- Posts: 1023
- Joined: Thu Aug 23, 2012 4:08 pm
SOM has become far more realistic over the years since I first played it in 1966. However--and I am puzzled by this--they refuse to improve/fix certain things that are unrealistic:
1. Pitchers able to pitch on 3-day rest.
2. Lack of reasonable fatigue system for relievers who pitch a lot over several games. (The super-reliever strategy wouldn't be an issue if relievers actually became ineffective when they pitch so much.)
3. A poor injury system.
4. A fast base runner being able to clear the bases with a triple. However, a slow base runner (or any hitter for that matter) can't clear the bases with a double without risk of an out.*
5. Runners unable to advance from second to third without risk on deep fly balls to right field.*
6. A pitcher for a visiting team forced into a save situation in a long extra-inning game being totally ineffective (F0).
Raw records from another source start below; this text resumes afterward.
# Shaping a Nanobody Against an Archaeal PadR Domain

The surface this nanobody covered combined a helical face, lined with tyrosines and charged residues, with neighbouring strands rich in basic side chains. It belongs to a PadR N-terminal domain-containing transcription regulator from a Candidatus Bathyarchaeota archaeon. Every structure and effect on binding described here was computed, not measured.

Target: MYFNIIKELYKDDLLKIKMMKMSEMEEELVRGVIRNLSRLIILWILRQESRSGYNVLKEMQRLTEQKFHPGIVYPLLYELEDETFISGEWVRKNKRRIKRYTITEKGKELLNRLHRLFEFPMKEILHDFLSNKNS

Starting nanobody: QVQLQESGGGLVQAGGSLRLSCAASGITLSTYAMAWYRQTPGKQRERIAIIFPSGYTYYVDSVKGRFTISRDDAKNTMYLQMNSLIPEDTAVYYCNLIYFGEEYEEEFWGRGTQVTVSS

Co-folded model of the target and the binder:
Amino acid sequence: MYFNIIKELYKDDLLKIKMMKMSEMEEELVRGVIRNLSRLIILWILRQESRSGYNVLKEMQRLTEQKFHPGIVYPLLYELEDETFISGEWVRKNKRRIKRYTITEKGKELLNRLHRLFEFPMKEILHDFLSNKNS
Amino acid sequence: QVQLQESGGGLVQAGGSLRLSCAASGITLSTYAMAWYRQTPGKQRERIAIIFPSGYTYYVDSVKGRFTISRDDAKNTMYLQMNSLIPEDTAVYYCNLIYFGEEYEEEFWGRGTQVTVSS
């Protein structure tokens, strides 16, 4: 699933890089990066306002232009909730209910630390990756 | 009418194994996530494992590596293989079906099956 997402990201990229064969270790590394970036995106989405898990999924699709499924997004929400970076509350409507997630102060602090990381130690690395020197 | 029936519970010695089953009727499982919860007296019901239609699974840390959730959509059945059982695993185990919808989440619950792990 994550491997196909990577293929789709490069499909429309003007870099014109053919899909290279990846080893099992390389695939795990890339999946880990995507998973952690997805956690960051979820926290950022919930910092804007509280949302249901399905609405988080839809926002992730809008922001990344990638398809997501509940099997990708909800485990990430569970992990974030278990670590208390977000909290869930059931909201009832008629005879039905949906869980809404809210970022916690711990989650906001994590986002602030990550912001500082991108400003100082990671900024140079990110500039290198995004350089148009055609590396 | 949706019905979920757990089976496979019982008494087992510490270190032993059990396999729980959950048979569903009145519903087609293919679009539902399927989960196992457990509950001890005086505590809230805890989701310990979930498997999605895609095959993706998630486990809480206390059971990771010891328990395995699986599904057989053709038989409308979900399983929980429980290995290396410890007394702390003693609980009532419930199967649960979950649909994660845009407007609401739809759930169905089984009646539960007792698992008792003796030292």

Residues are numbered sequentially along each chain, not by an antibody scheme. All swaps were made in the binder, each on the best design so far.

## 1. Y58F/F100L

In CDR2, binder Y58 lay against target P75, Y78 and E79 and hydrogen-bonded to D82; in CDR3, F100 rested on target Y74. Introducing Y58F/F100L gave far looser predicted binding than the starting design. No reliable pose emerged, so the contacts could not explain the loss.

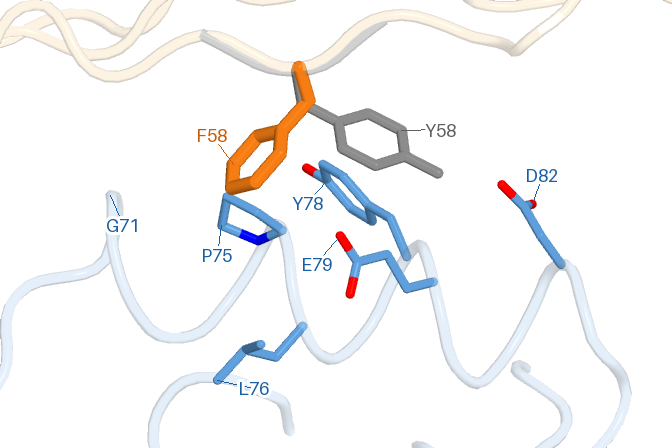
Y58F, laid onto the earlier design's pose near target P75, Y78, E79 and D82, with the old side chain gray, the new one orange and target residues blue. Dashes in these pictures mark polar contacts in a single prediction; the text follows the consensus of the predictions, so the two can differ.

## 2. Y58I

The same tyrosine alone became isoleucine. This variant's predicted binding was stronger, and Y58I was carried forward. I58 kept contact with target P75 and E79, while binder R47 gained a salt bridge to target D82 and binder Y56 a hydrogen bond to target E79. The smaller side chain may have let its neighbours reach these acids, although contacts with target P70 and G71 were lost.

IMHO, the SOM save system itself is designed to force managers into realistic behavior for closing games much more than it reflects how much less effective a non-closing pitcher would be if they closed. And that's okay in a 9-inning game; it forces realistic results. However, it's just plain unfair to the visiting team in those long extra-inning games.
* The chance isn't zero, but it is rare--far less chance than it should be.
Back to your original point, it would be so easy for the game to allow a *-pitcher to pitch on 3-day rest but let him start at say F4 with a reduced pitch count available before further fatigue. Or base his 3-day-rest-start F-rating based on how many innings he pitched the previous game.